Extracted data entries »
....
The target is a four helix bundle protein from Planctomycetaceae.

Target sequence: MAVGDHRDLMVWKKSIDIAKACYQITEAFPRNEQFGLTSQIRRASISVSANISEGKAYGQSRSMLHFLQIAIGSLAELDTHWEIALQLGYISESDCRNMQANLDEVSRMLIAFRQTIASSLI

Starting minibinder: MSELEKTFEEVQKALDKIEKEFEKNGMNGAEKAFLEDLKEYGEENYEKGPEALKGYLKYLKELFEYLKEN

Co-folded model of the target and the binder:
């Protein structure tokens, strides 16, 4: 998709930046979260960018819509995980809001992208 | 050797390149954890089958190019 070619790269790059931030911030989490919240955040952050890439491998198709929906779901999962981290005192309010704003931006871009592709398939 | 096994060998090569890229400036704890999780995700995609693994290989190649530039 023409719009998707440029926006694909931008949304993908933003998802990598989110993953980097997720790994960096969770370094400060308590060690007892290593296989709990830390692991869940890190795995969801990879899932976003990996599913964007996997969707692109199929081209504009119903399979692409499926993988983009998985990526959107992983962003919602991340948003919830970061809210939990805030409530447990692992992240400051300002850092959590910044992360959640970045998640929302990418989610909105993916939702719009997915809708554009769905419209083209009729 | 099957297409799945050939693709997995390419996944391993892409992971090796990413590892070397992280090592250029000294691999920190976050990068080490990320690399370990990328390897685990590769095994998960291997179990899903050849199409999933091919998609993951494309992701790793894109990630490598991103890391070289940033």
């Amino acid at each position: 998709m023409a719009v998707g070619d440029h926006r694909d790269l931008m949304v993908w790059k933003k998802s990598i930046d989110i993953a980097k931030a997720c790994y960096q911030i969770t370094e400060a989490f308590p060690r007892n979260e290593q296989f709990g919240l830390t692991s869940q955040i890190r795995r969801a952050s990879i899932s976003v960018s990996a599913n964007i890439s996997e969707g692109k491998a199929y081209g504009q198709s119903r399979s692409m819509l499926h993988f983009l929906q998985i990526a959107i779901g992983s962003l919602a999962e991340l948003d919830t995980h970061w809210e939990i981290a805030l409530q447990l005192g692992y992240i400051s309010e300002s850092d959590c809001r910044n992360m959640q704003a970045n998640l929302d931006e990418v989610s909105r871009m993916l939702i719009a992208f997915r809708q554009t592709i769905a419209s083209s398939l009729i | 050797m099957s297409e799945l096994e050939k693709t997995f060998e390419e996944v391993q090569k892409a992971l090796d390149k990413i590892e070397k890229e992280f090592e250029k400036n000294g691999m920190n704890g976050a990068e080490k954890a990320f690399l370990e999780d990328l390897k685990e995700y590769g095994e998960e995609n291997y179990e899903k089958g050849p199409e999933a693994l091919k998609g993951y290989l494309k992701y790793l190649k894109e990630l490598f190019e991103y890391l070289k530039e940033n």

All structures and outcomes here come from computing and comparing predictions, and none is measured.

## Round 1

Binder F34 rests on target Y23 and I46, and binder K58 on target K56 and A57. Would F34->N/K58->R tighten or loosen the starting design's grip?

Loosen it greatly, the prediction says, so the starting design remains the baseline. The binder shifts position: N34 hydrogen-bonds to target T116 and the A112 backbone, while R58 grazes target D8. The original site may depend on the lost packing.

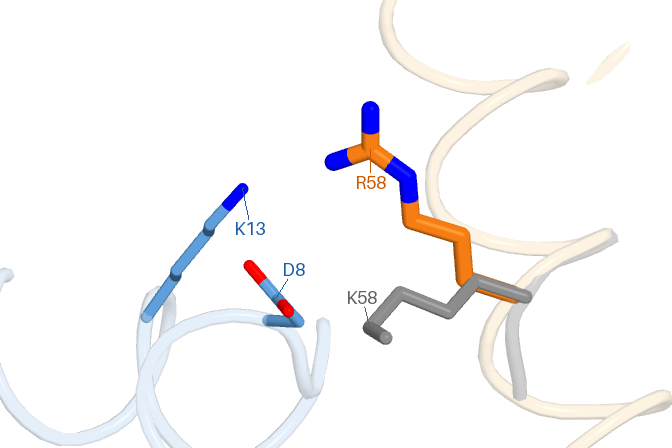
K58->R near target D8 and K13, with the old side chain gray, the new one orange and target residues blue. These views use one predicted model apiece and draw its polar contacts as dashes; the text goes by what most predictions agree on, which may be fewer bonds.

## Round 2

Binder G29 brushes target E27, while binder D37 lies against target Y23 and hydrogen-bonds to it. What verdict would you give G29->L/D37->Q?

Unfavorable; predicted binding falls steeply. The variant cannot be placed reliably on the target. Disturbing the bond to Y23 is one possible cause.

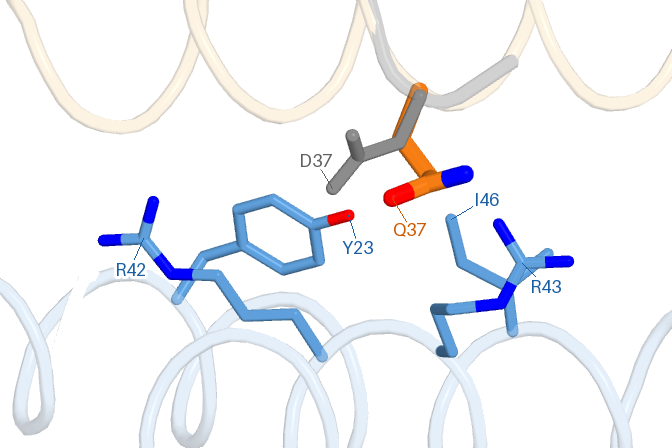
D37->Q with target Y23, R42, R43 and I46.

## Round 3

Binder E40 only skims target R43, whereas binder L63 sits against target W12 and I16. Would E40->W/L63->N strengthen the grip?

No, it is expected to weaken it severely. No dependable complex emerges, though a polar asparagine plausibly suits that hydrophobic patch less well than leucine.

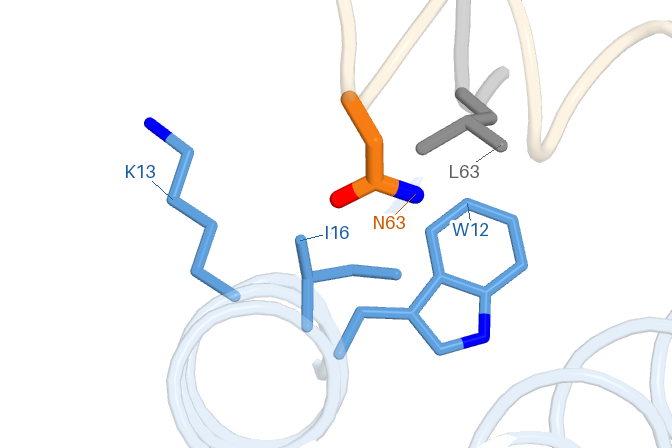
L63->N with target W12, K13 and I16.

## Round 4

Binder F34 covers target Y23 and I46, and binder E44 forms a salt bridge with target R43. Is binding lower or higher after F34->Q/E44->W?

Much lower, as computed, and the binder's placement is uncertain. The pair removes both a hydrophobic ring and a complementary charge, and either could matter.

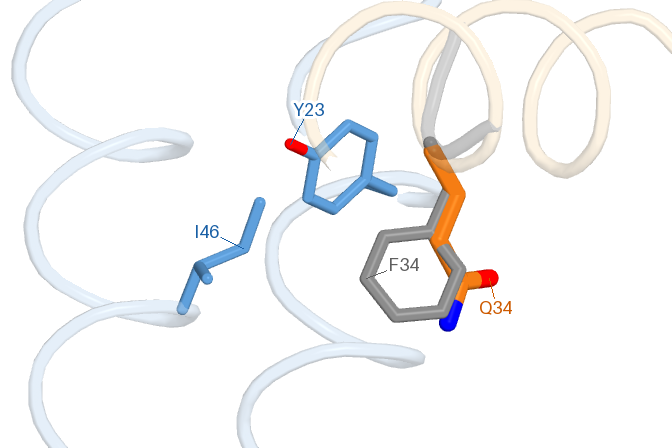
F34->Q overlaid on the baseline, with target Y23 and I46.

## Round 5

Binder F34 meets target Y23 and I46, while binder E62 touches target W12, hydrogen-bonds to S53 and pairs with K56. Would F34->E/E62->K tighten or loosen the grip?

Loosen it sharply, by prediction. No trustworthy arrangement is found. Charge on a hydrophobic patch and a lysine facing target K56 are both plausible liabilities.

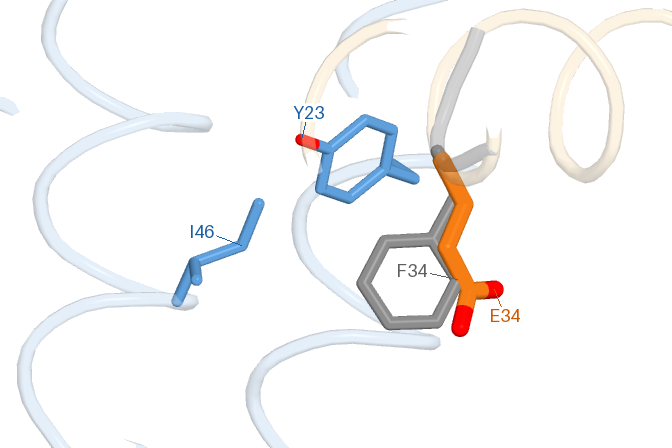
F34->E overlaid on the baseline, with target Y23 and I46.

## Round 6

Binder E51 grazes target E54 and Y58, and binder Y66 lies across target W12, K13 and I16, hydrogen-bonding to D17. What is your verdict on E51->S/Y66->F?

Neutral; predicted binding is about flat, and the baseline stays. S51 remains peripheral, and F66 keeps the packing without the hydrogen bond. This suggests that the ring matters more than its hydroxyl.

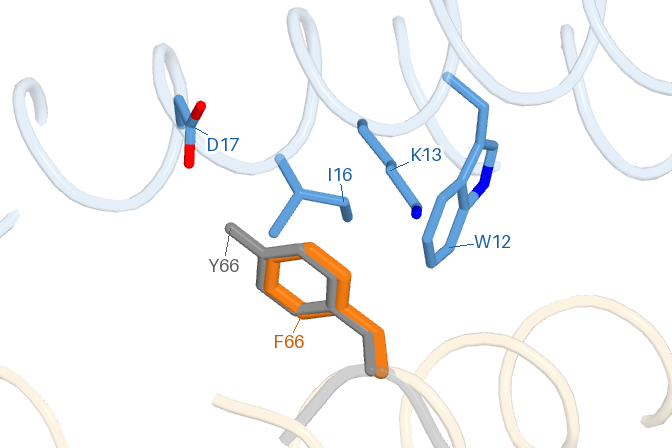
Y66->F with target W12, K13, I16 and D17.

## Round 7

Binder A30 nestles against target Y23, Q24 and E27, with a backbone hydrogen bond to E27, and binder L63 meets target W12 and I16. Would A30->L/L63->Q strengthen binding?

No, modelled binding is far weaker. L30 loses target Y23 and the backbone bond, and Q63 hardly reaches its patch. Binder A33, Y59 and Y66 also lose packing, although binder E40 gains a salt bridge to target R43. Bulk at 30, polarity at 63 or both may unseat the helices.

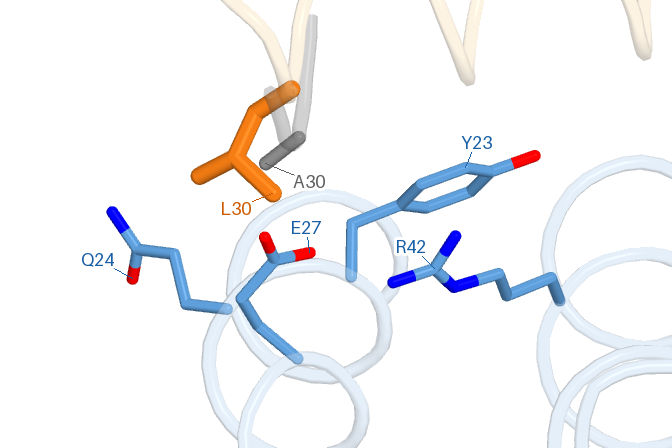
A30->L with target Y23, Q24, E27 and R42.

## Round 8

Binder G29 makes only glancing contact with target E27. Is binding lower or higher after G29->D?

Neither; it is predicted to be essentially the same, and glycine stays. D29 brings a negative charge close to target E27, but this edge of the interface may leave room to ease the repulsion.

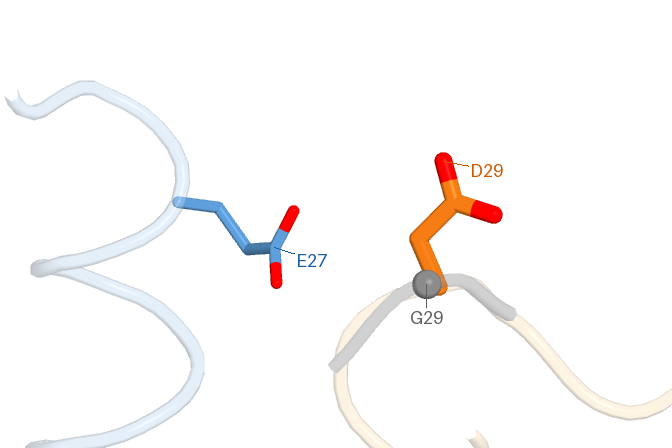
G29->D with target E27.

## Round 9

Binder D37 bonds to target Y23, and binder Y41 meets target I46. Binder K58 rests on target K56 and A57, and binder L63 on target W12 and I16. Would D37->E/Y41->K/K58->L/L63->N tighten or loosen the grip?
....
Requirement »
Set down exactly the lines from the start of the records to the line with "Co-folded model of". Include that line, and add nothing more.

The completed task »
The target is a four helix bundle protein from Planctomycetaceae.

Target sequence: MAVGDHRDLMVWKKSIDIAKACYQITEAFPRNEQFGLTSQIRRASISVSANISEGKAYGQSRSMLHFLQIAIGSLAELDTHWEIALQLGYISESDCRNMQANLDEVSRMLIAFRQTIASSLI

Starting minibinder: MSELEKTFEEVQKALDKIEKEFEKNGMNGAEKAFLEDLKEYGEENYEKGPEALKGYLKYLKELFEYLKEN

Co-folded model of the target and the binder:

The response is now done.